French President Nicolas Sarkozy will in a forthcoming visit to China call for an "equitable and fair" relationship between four major currencies -- the dollar, euro, yen and yuan, a senior French official said on Thursday.
Sarkozy's public comments on the visit this weekend are likely to be low-key, coming shortly before a planned visit to China by top European monetary officials but the French leader is expected to deliver a firm message on currencies in private, the official, who declined to be identified, said.
"He will say very frankly that there should be a more equitable and fair relationship between these four currencies. France is no longer alone on this, all the Europeans think the same and are starting to say so," he said.
"He will have basically the same message as (European Central Bank President Jean-Claude) Trichet but perhaps in slightly different words," he said.
Sarkozy's spokesman, David Martinon, said in a separate press conference that the French president would meet Trichet on Thursday and discuss economic and financial issues.
"The president finds it important to be able to discuss developments with Mr Trichet before his visit to China, where these issues will be discussed. All the more so because Mr Trichet will go to Beijing himself after the president to meet the Chinese authorities," Martinon said.
The comments from the official came as the euro hovered near a record high of more than $1.48 and they echo growing concern among European policy makers about its seemingly unstoppable rise.
The currency question will be one of the key issues at an EU-China summit meeting next week.
European Commission President Jose Manuel Barroso said in Singapore that the strength of the euro was becoming a problem for European exporters and Trade Commissioner Peter Mandelson said Beijing had to take firm action.
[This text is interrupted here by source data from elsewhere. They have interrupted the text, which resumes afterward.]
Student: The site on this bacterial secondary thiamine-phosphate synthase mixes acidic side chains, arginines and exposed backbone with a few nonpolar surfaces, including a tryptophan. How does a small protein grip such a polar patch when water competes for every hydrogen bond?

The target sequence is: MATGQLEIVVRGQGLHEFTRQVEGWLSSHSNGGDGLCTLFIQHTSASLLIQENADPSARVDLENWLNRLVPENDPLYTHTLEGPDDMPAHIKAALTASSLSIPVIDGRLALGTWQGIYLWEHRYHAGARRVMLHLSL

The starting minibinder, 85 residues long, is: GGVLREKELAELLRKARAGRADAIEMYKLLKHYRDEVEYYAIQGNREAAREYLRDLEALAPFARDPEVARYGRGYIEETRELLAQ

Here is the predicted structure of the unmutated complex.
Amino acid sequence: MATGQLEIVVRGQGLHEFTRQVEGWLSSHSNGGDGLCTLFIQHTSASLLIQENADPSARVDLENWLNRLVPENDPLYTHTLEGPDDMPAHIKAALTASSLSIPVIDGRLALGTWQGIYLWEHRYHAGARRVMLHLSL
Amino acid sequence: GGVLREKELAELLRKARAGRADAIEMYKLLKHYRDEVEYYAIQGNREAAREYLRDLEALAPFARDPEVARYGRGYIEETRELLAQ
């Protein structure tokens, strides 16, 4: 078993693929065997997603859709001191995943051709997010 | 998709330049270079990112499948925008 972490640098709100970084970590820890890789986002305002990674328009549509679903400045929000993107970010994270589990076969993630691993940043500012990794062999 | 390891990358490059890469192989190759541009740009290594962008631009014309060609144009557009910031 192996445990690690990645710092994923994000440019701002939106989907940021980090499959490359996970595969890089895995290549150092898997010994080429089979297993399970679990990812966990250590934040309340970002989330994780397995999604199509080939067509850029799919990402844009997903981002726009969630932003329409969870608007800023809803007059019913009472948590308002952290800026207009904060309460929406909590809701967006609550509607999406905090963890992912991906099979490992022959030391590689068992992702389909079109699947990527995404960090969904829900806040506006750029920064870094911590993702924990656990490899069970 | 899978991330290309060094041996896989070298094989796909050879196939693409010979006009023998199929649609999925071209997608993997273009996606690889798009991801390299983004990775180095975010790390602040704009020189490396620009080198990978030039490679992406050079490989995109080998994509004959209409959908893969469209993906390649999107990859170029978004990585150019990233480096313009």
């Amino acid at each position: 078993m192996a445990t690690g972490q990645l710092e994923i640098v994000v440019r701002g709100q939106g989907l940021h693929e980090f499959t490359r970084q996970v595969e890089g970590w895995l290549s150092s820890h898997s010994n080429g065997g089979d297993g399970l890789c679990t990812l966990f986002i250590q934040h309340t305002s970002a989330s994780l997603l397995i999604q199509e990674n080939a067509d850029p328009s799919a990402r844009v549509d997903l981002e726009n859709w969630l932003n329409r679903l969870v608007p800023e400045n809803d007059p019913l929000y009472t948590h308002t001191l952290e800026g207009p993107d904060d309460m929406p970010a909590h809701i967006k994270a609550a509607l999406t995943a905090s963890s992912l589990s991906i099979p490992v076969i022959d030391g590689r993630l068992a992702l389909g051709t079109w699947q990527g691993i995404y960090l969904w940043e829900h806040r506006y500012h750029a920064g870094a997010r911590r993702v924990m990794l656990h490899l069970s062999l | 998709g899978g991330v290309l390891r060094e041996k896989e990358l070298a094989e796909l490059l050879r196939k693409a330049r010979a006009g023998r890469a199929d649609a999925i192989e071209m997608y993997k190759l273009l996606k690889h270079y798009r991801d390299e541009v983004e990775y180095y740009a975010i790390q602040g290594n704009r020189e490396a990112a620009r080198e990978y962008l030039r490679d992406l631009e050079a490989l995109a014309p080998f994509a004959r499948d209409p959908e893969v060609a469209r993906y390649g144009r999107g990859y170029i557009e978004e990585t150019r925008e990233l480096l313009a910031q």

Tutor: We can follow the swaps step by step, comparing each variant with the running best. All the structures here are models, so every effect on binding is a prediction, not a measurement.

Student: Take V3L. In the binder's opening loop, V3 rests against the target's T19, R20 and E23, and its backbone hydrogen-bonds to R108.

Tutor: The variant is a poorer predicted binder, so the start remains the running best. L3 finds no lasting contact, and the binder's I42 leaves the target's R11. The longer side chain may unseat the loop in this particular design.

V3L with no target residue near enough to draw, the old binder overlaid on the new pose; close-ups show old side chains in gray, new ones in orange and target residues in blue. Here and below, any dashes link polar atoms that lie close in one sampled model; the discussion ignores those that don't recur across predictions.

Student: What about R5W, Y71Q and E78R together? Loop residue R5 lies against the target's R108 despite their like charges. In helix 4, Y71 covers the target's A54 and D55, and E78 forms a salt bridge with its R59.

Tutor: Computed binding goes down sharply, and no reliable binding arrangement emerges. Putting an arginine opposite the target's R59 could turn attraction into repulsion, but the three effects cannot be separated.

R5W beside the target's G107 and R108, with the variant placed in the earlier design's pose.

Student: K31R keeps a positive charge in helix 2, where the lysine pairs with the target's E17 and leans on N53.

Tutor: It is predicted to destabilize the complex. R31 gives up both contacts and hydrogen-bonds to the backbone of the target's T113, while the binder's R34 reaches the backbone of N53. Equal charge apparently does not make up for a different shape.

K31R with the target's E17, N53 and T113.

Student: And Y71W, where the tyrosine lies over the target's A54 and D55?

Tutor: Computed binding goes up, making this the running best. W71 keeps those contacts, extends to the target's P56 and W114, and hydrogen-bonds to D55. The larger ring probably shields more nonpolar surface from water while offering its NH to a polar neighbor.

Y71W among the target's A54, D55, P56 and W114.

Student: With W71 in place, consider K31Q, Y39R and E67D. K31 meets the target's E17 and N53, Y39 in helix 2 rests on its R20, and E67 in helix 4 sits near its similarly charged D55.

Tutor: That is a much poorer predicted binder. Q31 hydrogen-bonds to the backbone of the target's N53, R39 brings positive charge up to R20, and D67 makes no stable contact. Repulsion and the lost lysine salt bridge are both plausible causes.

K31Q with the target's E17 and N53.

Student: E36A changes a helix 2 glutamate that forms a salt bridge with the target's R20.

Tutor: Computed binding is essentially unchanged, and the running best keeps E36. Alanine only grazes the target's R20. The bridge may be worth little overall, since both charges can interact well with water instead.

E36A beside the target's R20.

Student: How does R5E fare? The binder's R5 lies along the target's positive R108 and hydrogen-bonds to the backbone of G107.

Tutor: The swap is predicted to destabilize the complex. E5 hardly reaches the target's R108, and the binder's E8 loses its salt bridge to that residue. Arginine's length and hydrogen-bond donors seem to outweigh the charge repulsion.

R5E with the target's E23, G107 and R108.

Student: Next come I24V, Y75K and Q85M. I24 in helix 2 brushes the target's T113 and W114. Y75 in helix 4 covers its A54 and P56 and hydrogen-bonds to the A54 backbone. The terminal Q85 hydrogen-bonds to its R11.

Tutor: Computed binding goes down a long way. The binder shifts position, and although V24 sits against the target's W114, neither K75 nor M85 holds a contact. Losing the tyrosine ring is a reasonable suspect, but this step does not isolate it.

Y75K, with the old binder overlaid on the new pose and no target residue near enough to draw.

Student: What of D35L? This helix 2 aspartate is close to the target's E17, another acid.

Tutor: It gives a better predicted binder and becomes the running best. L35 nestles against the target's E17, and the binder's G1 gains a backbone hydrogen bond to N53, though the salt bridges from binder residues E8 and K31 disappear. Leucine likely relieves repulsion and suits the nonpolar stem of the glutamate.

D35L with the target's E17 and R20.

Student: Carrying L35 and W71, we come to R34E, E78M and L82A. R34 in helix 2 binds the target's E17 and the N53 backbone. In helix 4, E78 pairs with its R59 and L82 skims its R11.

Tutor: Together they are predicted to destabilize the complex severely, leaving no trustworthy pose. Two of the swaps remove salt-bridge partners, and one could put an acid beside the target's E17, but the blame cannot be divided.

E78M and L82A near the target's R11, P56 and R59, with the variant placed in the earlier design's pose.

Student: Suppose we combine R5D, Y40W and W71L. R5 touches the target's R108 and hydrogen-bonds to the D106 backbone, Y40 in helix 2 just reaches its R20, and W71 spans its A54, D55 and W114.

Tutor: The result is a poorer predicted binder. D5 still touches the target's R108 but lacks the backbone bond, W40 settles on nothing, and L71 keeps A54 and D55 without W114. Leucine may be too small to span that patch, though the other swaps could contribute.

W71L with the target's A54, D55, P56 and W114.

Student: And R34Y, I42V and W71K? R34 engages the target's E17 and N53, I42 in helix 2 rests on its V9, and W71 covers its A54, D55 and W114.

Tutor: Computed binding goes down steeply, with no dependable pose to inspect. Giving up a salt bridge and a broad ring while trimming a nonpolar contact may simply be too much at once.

"During the six days that I will be spending in China, our trade deficit is going to grow by an addition of 2 billion euros. That is unacceptable, it is unsustainable," Mandelson told reporters at the sidelines of an EU-ASEAN summit in Singapore.
"I don't think Europe's sincerity in dialogue and cooperation...is sufficiently reciprocated by that of the Chinese authorities," he said.
"There is going to be some hard talking when we are in Beijing, but I hope that some firm actions, some remedies, will follow our hard talking."
Sarkozy has been unremitting in his calls for policy makers to take stronger steps to prevent the soaring euro rising further and unbalancing world currencies.
On a visit to Washington earlier this month, he warned of the risk that disarray in currency markets could lead to "economic war."